Millennium lesson from a homeless man




 

Ignoring sticklers who wanted to wait another 12 months, the world welcomed in the new millennium last weekend with bursts of fireworks, joy and hope.

Crowds jammed the Egyptian desert, St. Peter's in Vatican City, a Bethlehem courtyard, Moscow's Red Square, London's riverside, Times Square in New York City and hundreds of other locales around the globe to count down the arrival of 2000.

As the new millennium entered, rhetoric rose about the great deeds humankind can accomplish in the coming century, deeds that will bring about a new and lasting commitment to amity. But we all know that such resolutions, firmly made in the overnight chill of New Year's, often fade as winter rolls on.

To keep our promises -- articulated for us by religious and political leaders, but also pledged in our own private thoughts -- we might want to keep one simple man and one simple act in our minds as the year unfurls.

Sergio De Giorgio is a homeless man in Italy who was given a ticket to see Pope John Paul II open the Holy Door at St.
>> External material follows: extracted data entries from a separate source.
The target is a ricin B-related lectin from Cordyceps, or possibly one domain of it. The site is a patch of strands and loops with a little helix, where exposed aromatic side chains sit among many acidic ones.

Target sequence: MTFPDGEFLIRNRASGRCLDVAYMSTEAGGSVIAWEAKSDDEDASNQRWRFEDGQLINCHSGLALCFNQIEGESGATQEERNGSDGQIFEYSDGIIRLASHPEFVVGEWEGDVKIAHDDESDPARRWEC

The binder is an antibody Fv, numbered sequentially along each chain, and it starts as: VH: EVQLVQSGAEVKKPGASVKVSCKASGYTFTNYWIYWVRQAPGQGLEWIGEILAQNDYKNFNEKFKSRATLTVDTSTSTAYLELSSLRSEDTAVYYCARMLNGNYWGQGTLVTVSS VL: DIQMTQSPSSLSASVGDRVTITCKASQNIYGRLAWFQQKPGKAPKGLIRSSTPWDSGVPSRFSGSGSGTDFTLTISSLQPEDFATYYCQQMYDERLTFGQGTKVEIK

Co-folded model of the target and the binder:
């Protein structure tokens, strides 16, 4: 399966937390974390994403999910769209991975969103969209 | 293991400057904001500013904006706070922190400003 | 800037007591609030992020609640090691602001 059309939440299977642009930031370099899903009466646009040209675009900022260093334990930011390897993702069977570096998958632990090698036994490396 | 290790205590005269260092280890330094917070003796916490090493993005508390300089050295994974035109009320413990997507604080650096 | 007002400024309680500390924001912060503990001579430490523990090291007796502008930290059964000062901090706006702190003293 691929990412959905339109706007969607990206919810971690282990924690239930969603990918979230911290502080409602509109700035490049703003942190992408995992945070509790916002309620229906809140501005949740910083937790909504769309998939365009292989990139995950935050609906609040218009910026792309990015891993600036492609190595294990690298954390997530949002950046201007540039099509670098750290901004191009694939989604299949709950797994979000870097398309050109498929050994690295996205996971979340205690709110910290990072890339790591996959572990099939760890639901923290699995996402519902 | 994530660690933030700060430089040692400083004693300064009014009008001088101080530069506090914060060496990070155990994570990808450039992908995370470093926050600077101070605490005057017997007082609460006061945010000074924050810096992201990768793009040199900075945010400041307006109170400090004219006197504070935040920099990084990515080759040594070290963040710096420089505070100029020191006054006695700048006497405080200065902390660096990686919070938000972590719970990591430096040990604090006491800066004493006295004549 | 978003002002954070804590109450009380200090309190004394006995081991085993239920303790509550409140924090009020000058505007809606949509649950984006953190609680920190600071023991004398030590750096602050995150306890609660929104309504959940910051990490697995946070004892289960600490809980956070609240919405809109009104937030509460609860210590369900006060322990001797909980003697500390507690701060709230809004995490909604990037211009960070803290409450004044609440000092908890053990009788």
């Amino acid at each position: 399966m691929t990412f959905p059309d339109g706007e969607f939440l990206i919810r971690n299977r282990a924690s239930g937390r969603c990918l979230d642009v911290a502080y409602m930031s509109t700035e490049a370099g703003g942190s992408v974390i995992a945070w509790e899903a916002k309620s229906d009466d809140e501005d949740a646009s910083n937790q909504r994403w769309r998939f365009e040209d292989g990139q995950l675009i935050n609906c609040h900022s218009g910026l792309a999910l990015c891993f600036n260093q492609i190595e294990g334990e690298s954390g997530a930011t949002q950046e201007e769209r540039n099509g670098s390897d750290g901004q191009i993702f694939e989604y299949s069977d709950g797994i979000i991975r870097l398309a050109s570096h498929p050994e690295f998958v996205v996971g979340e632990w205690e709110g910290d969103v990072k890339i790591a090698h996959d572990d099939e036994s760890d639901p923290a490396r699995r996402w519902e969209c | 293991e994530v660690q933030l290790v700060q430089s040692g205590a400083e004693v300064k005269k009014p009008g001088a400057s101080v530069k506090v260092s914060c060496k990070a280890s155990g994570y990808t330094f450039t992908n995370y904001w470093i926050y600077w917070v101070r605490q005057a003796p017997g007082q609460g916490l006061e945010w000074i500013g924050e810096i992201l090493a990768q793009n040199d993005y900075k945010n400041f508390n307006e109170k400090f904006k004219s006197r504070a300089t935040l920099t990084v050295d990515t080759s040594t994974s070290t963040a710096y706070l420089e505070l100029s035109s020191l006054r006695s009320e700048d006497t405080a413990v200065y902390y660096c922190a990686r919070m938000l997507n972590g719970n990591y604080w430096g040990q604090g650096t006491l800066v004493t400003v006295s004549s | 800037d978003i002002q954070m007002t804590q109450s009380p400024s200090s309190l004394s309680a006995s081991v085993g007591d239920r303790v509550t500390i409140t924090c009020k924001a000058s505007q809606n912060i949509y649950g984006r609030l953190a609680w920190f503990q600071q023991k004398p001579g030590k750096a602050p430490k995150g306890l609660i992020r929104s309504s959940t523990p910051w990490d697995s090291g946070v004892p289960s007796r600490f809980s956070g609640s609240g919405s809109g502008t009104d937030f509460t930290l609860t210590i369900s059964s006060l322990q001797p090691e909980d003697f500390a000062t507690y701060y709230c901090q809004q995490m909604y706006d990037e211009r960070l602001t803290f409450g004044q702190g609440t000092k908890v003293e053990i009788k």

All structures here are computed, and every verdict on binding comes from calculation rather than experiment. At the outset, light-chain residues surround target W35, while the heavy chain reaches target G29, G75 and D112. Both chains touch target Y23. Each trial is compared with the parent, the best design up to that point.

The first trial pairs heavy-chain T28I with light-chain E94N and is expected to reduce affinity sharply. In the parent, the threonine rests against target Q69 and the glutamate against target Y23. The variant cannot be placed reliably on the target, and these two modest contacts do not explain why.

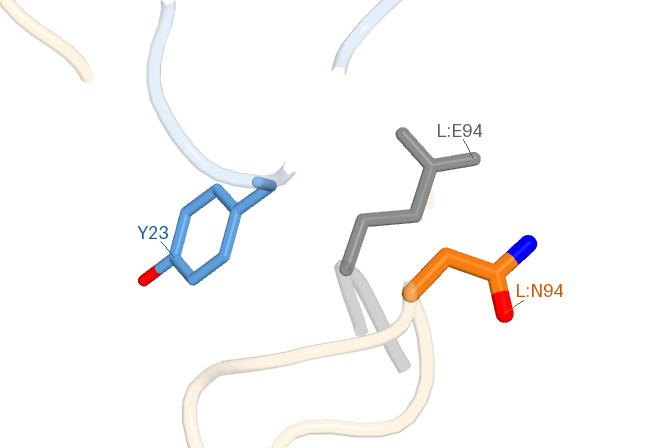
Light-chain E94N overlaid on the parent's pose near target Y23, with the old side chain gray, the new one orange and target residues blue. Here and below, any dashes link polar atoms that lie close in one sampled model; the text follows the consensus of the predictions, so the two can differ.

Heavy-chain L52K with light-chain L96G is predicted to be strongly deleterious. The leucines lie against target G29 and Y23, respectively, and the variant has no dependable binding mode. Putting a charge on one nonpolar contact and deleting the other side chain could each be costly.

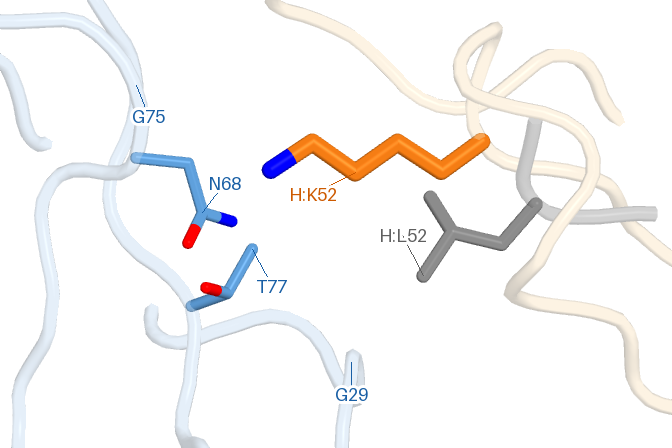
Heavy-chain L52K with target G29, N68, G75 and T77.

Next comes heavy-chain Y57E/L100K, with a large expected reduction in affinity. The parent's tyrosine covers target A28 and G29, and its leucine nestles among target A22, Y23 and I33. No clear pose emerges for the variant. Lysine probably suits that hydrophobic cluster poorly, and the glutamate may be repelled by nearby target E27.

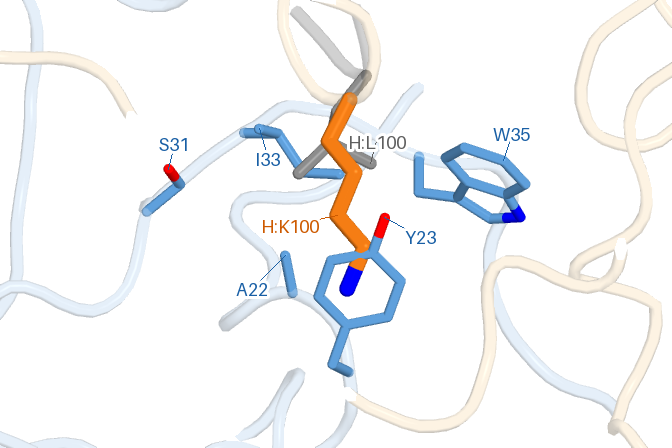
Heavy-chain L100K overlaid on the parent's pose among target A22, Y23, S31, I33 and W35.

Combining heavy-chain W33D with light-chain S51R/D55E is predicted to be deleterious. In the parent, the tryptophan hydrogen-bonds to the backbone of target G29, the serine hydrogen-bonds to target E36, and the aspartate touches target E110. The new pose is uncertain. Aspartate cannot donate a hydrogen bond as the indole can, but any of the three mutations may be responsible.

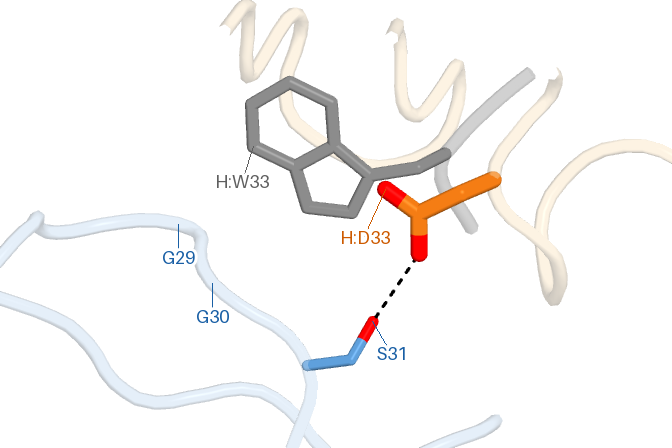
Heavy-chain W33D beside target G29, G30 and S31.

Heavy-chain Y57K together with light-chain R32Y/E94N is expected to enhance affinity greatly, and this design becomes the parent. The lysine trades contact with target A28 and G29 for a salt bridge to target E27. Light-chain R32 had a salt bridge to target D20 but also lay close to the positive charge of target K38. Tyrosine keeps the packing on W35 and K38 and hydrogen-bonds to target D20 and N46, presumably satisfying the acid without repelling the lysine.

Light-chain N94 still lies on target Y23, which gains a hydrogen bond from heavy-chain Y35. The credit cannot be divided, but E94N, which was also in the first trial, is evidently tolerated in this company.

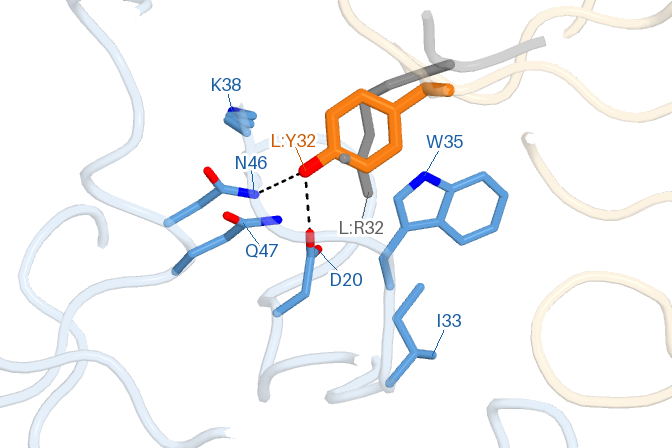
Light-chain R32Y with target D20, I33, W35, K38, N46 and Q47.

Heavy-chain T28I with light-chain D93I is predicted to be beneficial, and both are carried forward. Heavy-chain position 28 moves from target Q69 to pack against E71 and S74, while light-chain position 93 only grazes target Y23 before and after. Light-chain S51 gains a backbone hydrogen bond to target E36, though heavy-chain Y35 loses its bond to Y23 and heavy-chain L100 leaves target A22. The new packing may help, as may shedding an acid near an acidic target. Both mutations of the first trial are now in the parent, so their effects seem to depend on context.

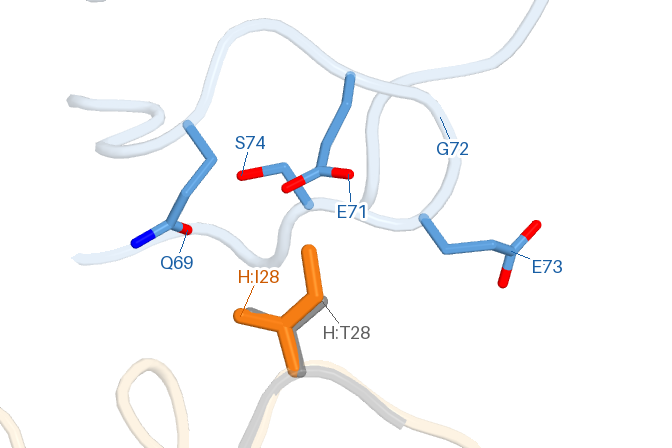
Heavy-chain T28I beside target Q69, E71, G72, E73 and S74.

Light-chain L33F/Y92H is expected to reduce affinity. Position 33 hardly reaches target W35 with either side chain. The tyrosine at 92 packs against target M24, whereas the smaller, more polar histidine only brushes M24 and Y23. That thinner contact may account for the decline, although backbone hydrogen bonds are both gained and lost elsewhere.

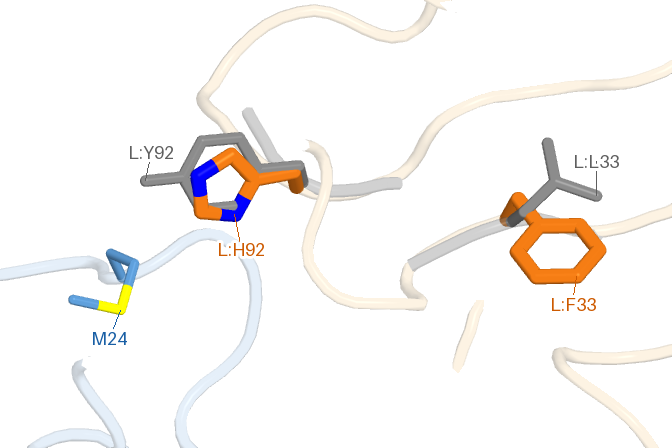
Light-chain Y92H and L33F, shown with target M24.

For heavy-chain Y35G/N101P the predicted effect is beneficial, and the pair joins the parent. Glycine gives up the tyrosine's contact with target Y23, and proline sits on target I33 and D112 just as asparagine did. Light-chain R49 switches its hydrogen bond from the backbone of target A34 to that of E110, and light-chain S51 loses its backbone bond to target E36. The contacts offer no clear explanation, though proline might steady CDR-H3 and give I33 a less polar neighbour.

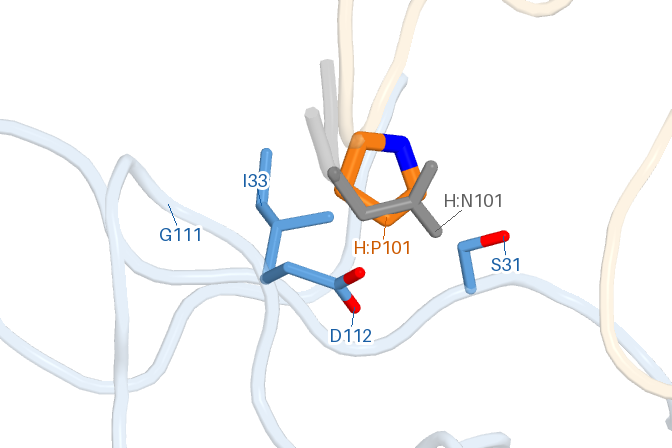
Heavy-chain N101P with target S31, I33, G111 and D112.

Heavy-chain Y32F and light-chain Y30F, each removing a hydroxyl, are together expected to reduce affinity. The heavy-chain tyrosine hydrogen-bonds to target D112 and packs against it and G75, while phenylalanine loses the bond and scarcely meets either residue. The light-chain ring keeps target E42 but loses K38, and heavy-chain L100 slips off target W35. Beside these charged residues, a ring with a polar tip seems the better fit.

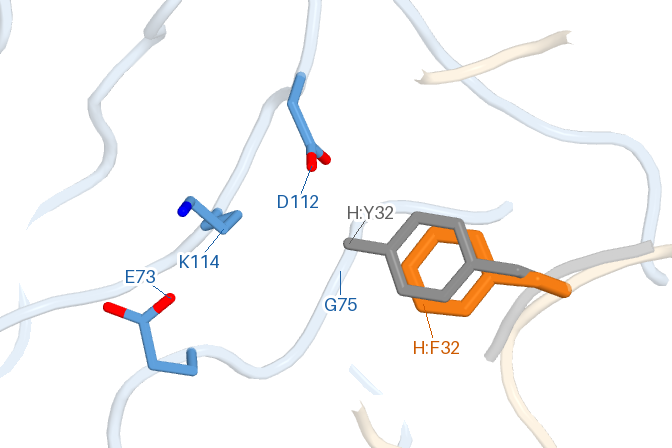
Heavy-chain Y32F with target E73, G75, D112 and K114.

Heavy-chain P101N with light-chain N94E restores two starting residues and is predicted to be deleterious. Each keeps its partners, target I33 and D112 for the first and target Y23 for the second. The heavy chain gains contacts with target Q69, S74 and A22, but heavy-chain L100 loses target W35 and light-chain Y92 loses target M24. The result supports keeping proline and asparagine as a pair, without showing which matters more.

Peter's Basilica on Christmas Eve. He got the pass as part of an effort by the Vatican to include all levels of society in this historic moment. Those at the ceremony knew they were attending an event that will not be duplicated for another thousand years. It was all the more remarkable, therefore, when the man gave away his ticket -- to a homeless woman from Poland.
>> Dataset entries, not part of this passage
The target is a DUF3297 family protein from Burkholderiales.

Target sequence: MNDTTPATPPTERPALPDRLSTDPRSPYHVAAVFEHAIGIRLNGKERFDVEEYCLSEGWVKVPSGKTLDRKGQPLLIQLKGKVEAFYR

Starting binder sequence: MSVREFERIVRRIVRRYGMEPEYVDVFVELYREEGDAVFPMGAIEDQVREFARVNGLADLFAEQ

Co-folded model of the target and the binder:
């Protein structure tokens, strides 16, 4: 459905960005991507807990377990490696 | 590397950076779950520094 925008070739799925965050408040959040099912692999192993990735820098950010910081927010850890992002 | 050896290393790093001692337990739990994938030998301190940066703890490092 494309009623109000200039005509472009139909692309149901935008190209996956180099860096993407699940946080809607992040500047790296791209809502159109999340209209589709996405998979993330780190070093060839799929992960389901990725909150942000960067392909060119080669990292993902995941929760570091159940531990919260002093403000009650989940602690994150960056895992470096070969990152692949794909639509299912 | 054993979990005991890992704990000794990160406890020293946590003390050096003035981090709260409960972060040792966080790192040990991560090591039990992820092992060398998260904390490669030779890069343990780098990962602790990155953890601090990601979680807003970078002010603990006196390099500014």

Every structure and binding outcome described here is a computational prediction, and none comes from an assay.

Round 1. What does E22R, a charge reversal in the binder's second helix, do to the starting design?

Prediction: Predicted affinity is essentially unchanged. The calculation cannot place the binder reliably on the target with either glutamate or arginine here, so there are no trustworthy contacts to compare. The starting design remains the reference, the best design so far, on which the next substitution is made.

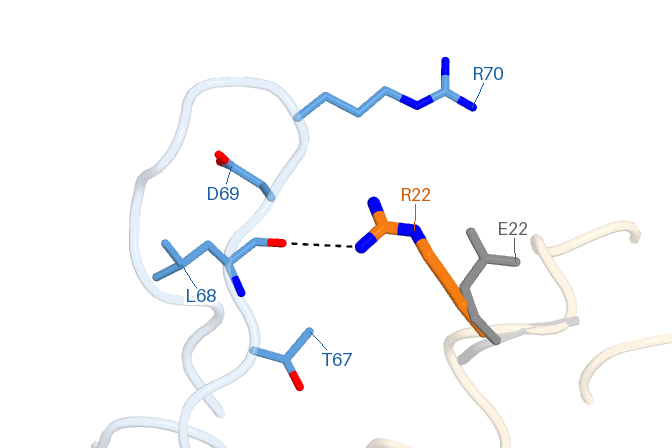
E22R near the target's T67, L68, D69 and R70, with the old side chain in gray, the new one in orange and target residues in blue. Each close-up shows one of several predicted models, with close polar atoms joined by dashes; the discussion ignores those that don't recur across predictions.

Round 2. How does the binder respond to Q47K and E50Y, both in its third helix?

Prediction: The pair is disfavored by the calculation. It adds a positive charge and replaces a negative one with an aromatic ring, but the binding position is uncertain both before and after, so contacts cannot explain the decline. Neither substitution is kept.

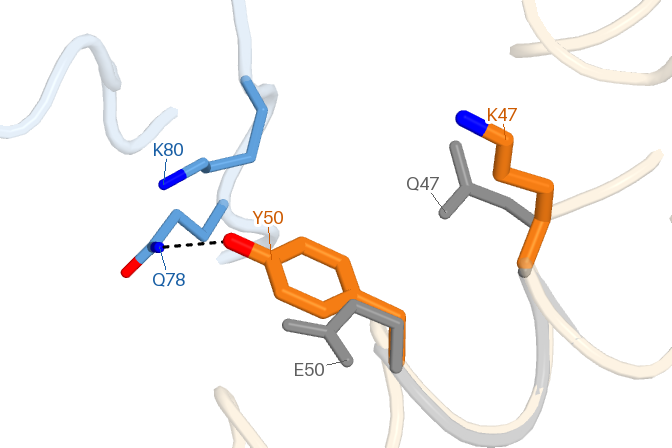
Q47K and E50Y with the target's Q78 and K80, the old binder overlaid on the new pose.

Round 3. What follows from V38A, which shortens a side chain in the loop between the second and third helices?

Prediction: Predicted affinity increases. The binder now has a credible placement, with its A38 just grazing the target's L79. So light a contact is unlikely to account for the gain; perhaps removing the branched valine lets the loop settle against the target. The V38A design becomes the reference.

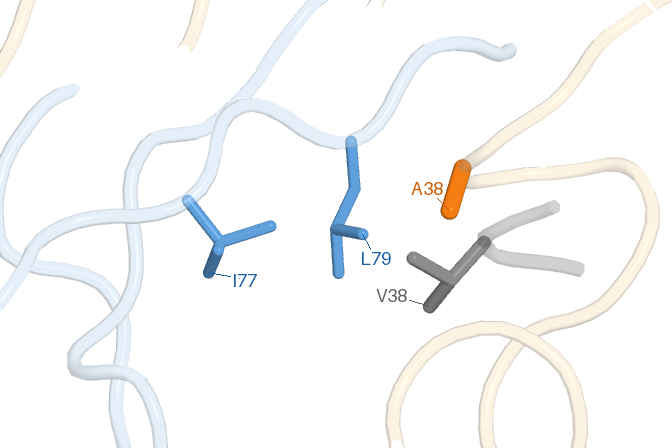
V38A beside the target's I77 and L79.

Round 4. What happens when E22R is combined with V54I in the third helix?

"It's not that I didn't want to go," Mr. De Giorgio said. "I met a Polish bag lady who wasn't feeling well, and I gave her what I could. It was more right that she go. She's from the same country as the Pope."

When we think about what needs to be done in the coming century to improve the world, sometimes its problems -- famine, arms build-ups, repression, racism, threats to human life from abortion to euthanasia -- can seem insurmountable. But if one person simply and sacrificially helps another, the problems begin to shrink.

In other words, we don't have to change the world; we just have to change ourselves.

"I gave her what I could," said the homeless man. Not a bad slogan for the third millennium.